[Opening Provided data section]

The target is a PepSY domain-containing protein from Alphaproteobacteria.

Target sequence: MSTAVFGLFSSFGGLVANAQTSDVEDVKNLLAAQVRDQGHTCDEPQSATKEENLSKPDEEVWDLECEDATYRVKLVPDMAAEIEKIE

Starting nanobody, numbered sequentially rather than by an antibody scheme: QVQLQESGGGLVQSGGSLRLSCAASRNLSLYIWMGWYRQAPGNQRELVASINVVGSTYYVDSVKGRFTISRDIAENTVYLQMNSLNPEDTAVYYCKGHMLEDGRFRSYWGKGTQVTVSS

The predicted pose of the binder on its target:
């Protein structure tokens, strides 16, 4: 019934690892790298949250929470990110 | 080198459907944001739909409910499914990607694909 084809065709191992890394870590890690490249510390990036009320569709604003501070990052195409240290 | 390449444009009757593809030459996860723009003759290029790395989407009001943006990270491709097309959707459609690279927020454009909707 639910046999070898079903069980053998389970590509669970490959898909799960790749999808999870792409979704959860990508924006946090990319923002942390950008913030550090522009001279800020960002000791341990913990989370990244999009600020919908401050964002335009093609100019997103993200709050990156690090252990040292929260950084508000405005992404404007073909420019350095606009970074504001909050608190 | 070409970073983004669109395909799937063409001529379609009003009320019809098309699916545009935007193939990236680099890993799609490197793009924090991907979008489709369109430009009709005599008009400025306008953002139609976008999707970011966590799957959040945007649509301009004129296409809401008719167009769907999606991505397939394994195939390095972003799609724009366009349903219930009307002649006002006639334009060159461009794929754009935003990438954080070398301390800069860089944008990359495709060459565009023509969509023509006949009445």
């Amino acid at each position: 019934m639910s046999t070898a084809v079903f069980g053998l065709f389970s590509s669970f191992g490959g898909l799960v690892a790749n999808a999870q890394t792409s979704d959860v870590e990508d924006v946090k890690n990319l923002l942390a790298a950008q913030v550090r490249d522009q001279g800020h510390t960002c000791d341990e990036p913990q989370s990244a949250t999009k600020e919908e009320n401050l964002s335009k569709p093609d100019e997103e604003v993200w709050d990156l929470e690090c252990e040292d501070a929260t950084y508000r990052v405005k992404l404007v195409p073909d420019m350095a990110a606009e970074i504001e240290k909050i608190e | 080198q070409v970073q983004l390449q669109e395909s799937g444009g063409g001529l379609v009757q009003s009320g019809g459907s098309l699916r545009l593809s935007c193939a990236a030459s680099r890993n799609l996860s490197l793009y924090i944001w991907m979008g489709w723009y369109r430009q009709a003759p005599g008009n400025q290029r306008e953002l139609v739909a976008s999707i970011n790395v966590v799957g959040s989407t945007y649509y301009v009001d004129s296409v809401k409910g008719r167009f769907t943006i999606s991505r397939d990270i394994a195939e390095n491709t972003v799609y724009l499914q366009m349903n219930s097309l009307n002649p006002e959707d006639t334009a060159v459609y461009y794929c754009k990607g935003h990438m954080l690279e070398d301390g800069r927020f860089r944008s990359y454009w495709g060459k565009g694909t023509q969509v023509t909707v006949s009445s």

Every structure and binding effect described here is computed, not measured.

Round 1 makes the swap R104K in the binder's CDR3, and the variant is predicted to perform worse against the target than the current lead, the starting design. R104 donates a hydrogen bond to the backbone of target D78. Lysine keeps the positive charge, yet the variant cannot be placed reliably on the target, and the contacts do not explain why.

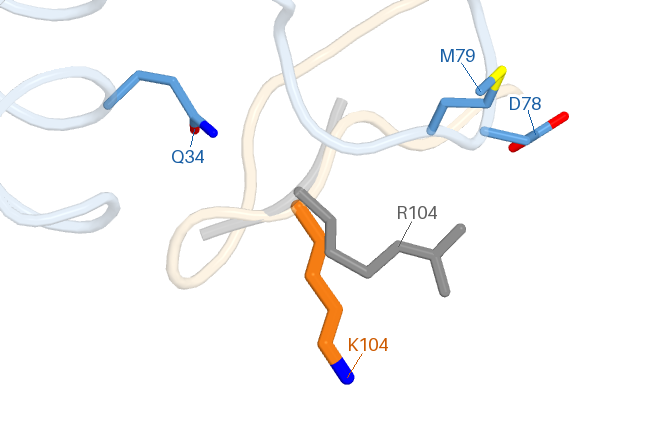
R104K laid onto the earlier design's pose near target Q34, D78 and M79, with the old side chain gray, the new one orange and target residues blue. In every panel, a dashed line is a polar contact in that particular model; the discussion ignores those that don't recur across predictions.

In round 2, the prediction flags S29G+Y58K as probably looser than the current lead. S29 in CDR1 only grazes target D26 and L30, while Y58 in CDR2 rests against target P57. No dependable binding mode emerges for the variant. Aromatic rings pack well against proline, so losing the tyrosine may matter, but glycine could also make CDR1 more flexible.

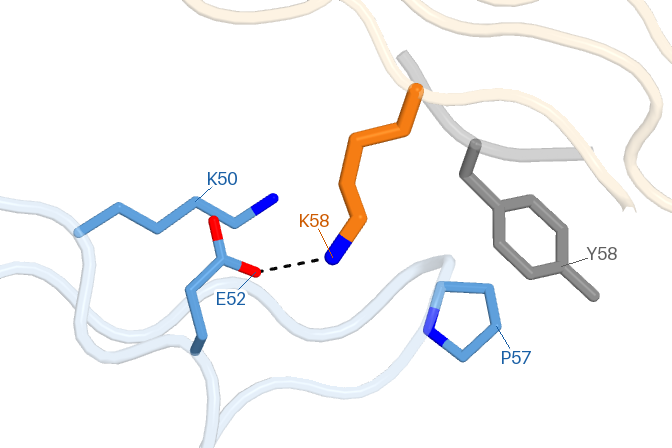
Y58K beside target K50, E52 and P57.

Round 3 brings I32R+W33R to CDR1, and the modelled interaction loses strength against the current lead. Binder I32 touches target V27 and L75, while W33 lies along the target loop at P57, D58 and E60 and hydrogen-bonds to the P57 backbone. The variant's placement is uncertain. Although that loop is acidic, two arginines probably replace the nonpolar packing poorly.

[Closing Provided data section]
[Opening Provided data section]

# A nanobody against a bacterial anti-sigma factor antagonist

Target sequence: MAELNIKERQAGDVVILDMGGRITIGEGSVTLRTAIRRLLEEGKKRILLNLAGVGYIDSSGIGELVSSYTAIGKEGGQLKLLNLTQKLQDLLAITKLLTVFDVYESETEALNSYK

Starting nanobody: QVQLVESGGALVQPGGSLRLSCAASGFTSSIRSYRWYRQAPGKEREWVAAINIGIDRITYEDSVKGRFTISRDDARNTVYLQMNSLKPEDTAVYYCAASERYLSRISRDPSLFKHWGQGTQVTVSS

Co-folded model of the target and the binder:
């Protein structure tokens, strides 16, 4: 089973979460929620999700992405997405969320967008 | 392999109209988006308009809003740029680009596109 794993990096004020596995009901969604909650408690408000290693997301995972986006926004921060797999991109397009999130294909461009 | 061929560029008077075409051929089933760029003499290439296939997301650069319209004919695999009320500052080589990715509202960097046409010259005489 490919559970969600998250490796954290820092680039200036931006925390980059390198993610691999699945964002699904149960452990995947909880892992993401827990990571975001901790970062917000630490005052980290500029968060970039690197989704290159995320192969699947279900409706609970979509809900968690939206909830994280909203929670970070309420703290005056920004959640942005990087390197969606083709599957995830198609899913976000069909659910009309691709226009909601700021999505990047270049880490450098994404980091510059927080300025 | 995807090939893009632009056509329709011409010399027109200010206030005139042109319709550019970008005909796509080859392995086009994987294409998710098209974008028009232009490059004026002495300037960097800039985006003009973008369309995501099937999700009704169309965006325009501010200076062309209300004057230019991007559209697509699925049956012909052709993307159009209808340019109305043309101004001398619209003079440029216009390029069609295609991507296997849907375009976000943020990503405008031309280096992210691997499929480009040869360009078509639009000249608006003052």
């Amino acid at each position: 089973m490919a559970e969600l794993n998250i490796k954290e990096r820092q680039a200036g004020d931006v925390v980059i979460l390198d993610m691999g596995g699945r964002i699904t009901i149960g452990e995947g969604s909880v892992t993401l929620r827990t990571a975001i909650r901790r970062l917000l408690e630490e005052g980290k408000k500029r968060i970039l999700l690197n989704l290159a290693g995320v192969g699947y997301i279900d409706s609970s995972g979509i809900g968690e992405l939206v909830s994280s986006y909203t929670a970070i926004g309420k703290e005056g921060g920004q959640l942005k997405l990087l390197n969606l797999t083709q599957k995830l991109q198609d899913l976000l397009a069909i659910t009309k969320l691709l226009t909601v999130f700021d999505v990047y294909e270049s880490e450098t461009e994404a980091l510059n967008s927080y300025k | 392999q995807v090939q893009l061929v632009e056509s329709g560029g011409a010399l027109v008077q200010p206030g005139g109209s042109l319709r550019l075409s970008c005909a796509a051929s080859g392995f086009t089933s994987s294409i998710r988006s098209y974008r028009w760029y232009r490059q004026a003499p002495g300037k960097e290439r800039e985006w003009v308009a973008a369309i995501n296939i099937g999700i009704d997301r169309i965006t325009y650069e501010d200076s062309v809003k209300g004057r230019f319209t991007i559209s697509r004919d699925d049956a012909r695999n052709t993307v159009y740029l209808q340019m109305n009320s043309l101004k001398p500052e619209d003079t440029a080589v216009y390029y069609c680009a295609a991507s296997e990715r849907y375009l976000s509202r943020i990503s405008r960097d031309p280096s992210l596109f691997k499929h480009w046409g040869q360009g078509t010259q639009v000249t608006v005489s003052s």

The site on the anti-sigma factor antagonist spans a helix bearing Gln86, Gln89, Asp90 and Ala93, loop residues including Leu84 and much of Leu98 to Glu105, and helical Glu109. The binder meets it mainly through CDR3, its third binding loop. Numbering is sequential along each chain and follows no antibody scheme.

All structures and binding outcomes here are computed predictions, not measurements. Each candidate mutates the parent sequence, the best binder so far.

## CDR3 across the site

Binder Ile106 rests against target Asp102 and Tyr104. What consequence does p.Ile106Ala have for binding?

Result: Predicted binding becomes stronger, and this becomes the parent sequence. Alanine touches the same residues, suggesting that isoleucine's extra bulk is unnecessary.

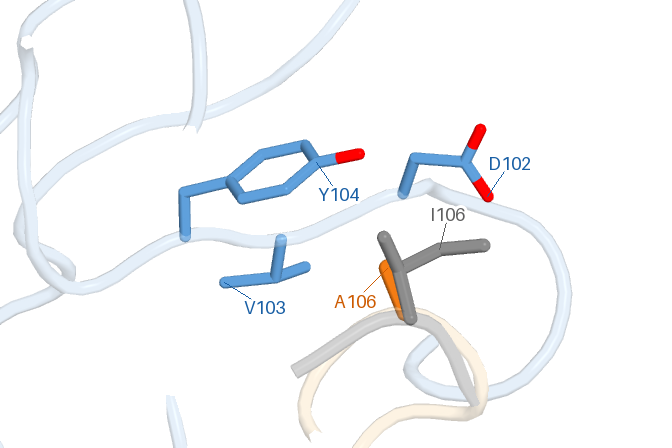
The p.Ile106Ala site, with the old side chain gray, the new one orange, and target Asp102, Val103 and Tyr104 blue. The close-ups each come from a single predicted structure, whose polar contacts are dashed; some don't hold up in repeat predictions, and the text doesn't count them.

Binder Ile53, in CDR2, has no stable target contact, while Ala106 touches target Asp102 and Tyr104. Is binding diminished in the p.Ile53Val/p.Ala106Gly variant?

[Closing Provided data section]
[Opening Provided data section]

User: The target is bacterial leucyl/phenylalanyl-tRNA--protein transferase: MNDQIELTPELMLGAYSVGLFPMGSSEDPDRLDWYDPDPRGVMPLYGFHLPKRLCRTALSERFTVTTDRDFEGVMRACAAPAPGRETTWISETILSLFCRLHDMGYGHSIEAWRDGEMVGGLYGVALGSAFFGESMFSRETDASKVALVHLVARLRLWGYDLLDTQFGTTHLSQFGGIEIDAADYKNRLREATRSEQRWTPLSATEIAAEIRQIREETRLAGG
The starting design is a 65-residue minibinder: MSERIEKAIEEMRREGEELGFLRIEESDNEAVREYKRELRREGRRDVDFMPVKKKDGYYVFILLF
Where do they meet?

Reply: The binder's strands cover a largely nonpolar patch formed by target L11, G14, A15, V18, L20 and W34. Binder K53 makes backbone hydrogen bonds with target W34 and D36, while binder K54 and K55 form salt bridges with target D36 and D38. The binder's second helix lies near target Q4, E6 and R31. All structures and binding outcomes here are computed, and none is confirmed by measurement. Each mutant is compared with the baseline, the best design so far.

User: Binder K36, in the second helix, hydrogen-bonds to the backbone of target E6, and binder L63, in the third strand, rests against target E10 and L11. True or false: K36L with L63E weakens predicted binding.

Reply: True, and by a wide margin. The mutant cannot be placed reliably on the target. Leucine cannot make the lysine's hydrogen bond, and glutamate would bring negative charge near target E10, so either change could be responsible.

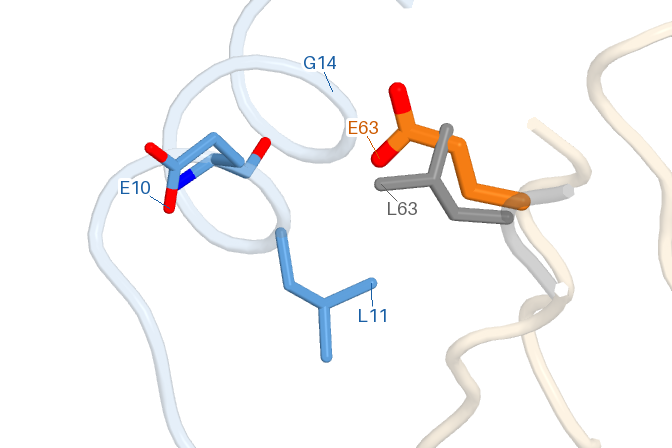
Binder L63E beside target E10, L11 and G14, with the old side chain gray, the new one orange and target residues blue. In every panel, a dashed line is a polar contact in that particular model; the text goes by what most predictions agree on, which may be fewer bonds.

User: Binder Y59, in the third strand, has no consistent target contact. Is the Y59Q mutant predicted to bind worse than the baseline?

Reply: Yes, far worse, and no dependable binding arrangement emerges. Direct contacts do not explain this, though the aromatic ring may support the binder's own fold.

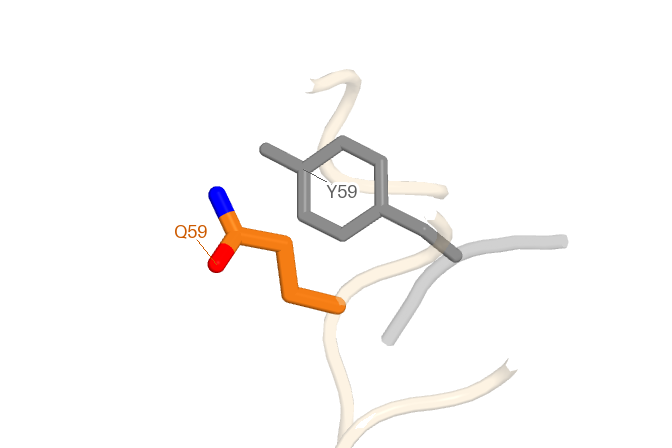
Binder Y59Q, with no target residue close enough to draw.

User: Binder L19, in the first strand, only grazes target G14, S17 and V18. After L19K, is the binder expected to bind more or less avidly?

[Closing Provided data section]

■ Task ■
Starting from the line with "Reply: True, and" in the records above, repeat each line exactly until you have written the line with "Binder L63E beside", then stop; drop the pictures.

■ Solution below ■
Reply: True, and by a wide margin. The mutant cannot be placed reliably on the target. Leucine cannot make the lysine's hydrogen bond, and glutamate would bring negative charge near target E10, so either change could be responsible.

Binder L63E beside target E10, L11 and G14, with the old side chain gray, the new one orange and target residues blue. In every panel, a dashed line is a polar contact in that particular model; the text goes by what most predictions agree on, which may be fewer bonds.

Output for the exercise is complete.